Thanks for the comment! Yes, we think it is cool too, that there is finally a complete set of Scientific colour maps for all plots you can imagine, leaving no more excuses to visually distort data and exclude readers.
Are you able to look into integrating directly into matplotlib? I had a quick look through your site and found some instructions to manually load these colour maps, but in the long term should be made ready-to-use directly through the software-specific channels:
https://matplotlib.org/3.2.1/tutorials/colors/colormaps.html
Thanks!
Yes, that is the ultimate goal to have the Scientific colour maps available as build-in options in all plotting tools and packages. I currently don't have the capabilities to implement them myself into MatPlotLib.
Of course, MatPlotLib has already some perceptually uniform colour maps like 'viridis', but to have a more complete set of Scientific colour maps available (e.g., for more intuitive parameter field representation) would be very useful indeed. Maybe you can help, Ashley?

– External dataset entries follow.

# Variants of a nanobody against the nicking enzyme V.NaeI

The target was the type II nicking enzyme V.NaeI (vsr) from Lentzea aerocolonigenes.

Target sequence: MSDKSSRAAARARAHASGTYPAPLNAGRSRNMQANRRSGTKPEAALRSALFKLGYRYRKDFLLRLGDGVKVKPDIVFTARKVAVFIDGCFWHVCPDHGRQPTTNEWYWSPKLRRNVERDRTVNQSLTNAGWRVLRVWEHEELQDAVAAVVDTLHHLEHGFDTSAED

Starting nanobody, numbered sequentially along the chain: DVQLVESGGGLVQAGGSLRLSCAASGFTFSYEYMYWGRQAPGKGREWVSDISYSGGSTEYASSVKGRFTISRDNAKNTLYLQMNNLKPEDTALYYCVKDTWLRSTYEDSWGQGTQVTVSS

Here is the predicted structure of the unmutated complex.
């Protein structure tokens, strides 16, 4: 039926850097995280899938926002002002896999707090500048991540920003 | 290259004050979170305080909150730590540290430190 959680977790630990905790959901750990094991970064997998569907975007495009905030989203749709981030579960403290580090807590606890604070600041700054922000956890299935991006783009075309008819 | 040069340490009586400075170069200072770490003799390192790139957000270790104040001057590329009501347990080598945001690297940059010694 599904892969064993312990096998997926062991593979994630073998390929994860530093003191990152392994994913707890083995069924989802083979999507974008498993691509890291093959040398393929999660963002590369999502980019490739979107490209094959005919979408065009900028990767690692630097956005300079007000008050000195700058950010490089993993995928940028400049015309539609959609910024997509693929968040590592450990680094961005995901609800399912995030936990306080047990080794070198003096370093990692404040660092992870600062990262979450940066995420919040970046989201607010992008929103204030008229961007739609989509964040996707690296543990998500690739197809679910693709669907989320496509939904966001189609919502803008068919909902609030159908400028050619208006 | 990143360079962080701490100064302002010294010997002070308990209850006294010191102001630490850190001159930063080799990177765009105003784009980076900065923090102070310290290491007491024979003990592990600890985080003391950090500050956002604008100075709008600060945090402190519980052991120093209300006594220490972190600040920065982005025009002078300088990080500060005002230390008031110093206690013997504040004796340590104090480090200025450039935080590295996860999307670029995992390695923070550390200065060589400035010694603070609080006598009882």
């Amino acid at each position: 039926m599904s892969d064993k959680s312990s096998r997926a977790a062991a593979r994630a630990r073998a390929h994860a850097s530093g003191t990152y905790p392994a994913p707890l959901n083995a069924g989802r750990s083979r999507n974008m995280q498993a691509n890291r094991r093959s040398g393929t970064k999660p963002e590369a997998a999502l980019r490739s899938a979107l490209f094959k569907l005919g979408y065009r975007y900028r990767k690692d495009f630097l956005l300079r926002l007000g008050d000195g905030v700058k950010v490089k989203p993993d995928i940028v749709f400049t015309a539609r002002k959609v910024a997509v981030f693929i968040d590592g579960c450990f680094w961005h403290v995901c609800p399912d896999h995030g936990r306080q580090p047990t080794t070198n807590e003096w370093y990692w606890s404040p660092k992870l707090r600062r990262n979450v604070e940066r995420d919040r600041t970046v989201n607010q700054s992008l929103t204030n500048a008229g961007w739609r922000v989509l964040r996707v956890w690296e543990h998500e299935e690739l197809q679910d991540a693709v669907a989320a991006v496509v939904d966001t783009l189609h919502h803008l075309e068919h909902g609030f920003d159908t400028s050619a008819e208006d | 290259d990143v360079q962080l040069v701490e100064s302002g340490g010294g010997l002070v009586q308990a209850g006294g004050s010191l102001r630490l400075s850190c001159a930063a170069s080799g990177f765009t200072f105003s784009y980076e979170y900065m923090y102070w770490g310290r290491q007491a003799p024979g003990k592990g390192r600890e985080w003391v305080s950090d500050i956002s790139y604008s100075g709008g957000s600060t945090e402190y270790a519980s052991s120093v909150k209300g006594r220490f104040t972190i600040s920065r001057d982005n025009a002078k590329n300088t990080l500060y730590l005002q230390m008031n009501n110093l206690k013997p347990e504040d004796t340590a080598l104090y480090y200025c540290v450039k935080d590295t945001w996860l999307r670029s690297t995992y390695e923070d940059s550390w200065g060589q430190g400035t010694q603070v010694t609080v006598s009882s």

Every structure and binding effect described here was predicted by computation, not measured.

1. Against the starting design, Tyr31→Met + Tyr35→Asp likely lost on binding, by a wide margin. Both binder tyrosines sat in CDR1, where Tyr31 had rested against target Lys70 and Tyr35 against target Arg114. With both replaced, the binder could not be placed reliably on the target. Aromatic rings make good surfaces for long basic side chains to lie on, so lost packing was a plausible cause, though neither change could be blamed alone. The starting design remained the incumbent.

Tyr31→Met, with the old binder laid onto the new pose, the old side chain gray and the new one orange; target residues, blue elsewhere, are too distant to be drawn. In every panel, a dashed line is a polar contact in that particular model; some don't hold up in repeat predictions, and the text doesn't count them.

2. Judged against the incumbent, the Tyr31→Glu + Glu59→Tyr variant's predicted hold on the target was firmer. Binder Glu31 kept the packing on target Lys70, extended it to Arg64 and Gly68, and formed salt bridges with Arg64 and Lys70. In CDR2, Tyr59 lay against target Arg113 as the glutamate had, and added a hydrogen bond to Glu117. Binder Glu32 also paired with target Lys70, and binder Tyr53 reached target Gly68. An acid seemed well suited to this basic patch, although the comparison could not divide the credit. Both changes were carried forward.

Or else, it is always worth asking the main software developers to implement the suite of Scientific colour maps.
There is already a python package: https://github.com/callumrollo/cmcrameri
That is right, thanks Ales for mentioning it!

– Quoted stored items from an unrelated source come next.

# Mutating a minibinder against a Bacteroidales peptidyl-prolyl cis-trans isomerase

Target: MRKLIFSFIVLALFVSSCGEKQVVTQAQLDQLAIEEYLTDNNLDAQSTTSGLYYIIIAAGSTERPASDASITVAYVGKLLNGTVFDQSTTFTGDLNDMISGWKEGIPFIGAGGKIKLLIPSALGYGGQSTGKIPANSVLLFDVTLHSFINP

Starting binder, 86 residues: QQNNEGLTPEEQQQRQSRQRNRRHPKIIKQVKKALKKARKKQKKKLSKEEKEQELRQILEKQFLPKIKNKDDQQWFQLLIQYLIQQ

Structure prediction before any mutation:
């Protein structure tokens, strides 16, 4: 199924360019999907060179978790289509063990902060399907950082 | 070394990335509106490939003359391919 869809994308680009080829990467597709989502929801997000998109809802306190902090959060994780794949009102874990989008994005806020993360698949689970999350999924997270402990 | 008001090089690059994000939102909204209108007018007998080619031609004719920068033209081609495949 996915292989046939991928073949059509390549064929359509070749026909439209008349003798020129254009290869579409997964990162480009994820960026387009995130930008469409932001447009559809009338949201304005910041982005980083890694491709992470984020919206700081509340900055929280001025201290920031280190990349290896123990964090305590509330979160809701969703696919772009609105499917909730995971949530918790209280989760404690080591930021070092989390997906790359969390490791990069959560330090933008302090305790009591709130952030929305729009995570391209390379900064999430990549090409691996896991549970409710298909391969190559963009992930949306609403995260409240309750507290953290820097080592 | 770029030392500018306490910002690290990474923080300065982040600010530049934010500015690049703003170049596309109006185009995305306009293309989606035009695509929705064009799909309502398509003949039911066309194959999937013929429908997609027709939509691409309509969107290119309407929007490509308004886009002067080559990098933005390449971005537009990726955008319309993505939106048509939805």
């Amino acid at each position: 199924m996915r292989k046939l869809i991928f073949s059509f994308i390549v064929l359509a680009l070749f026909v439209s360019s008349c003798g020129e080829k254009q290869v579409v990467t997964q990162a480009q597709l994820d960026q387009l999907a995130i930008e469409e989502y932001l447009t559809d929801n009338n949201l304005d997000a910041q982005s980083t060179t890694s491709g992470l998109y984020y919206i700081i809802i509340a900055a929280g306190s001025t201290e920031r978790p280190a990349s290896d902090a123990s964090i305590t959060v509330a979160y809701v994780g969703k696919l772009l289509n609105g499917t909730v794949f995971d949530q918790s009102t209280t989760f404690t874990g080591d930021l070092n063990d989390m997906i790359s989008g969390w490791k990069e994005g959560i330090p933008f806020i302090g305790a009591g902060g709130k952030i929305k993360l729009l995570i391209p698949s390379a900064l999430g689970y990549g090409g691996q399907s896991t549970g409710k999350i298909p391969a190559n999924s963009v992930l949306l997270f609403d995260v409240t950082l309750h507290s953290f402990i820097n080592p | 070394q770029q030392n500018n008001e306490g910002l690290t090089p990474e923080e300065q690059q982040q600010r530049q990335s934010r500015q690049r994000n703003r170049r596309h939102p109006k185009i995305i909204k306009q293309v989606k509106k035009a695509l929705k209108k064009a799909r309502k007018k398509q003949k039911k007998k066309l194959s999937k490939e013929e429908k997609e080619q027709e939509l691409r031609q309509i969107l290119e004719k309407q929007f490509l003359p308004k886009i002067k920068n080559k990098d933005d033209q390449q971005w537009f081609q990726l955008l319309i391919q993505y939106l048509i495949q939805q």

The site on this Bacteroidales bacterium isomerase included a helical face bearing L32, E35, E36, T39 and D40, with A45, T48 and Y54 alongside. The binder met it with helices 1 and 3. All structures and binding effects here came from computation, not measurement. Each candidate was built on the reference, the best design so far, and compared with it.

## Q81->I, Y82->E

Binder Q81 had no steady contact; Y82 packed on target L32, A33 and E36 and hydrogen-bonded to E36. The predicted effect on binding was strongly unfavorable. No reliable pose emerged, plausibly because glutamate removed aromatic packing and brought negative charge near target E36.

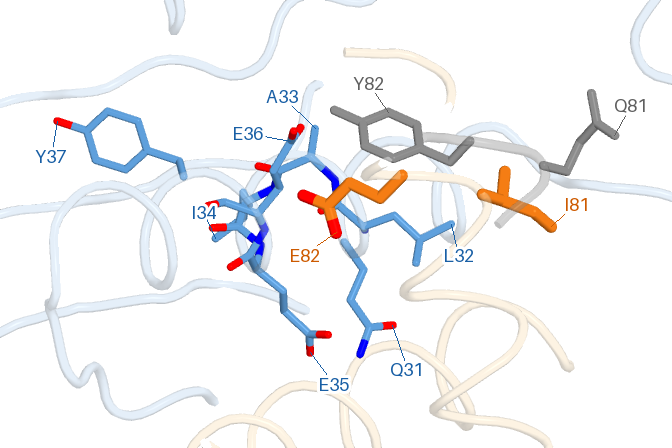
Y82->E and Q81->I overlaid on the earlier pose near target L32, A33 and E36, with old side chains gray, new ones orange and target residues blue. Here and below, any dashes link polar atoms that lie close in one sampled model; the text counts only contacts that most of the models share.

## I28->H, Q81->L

The "cmcrameri" package by Callum Rollo is now available through pip and anaconda, and contributions for extentions are welcome via the GitHub link in Ales' comment.

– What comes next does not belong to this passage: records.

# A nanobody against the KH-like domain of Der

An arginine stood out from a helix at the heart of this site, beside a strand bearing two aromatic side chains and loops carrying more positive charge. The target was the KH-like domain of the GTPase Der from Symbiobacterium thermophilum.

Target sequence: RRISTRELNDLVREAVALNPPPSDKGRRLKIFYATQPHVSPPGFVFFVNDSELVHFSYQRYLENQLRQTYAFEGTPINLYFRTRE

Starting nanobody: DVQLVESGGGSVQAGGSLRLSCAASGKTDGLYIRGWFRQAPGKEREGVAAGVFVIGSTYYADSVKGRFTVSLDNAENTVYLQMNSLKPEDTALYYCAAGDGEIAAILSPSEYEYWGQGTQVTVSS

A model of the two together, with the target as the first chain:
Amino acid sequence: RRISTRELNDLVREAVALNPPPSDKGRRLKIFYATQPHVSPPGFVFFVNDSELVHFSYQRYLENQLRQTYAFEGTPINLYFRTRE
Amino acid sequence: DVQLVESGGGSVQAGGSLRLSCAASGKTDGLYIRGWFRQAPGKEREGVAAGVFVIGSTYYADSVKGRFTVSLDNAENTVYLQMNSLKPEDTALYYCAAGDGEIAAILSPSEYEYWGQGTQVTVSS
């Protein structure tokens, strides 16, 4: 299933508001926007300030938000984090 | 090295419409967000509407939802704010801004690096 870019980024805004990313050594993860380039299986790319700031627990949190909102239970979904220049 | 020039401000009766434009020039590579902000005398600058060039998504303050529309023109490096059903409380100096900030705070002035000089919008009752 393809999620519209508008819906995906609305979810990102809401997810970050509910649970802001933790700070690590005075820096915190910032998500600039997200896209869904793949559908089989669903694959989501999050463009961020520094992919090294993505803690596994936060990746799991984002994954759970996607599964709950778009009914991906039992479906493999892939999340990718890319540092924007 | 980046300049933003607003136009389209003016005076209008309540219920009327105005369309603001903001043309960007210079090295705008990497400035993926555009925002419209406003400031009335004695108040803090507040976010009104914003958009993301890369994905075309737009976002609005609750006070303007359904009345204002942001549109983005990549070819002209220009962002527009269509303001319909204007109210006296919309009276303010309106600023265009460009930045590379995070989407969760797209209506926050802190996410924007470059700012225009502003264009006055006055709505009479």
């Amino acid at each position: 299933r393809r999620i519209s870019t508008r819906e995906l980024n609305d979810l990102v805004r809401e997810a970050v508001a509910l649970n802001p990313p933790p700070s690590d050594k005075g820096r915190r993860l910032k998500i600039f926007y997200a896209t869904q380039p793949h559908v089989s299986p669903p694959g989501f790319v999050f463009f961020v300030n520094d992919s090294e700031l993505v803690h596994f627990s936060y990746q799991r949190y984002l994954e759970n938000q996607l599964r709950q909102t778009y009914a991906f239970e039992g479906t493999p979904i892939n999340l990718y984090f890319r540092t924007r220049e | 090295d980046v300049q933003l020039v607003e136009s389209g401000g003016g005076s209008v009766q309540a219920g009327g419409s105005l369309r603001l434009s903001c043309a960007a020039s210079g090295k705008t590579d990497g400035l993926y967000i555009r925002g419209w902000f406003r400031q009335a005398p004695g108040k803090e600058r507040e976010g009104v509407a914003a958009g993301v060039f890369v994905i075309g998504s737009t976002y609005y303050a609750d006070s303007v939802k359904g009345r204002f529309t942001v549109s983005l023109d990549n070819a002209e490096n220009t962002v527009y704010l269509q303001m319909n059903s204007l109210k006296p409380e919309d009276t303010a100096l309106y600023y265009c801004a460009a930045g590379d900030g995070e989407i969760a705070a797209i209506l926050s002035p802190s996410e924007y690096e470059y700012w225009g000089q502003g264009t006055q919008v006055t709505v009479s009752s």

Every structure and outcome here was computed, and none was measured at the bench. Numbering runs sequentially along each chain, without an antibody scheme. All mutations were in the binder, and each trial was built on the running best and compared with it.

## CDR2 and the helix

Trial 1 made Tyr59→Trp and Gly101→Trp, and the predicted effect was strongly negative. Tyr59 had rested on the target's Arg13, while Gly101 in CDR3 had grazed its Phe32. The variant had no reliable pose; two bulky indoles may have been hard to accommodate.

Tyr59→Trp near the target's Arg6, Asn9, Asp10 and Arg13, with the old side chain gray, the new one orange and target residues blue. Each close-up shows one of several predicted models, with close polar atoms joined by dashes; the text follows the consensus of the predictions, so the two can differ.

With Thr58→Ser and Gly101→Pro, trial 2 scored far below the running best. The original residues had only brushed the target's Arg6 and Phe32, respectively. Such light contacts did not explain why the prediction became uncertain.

The information about this package with a detailed instruction will be provided in the Scientific colour maps' user guide in a next update.
Thanks for this very important topic. Did not know about your colormaps before but at least i use viridis and similar colormaps.
What do you think about publications with distorted colormaps? Should they be rejected by editors/reviewers? How can we convince journals to make non-distorted colormaps mandatory?
You're very welcome. Yes, I probably don't see all aspects a journal has to take into consideration, so this question should be directed to the individual journals.
However, there is a peer-review process that should take care of problems like data-distorting, reader-excluding scientific studies submitted. It just should finally become clear to every scientist what a colour map really is - it is nothing else than an axis. A direct analogy to a distorting colour map like 'rainbow' is an x-axis with randomly spaced axis ticks (e.g., 1-2 covers a larger distance than 2-3), then it should become clear to any editor and reviewer alike, that the study needs a revision of the figures.
To raise this wider awareness, we are about to publish a concise, but complete perspective on the importance of Scientific colour maps soon, and hope this will have some impact.
I hope this will have some impact. I already reviewed a paper where I complained about the used colormap. It never was changed because the editor just said it is ok this way.
I know; happened to me too. Extremely frustrating.
But all we as reviewers can do at the moment is keep pointing it out in the reviews and to our colleagues.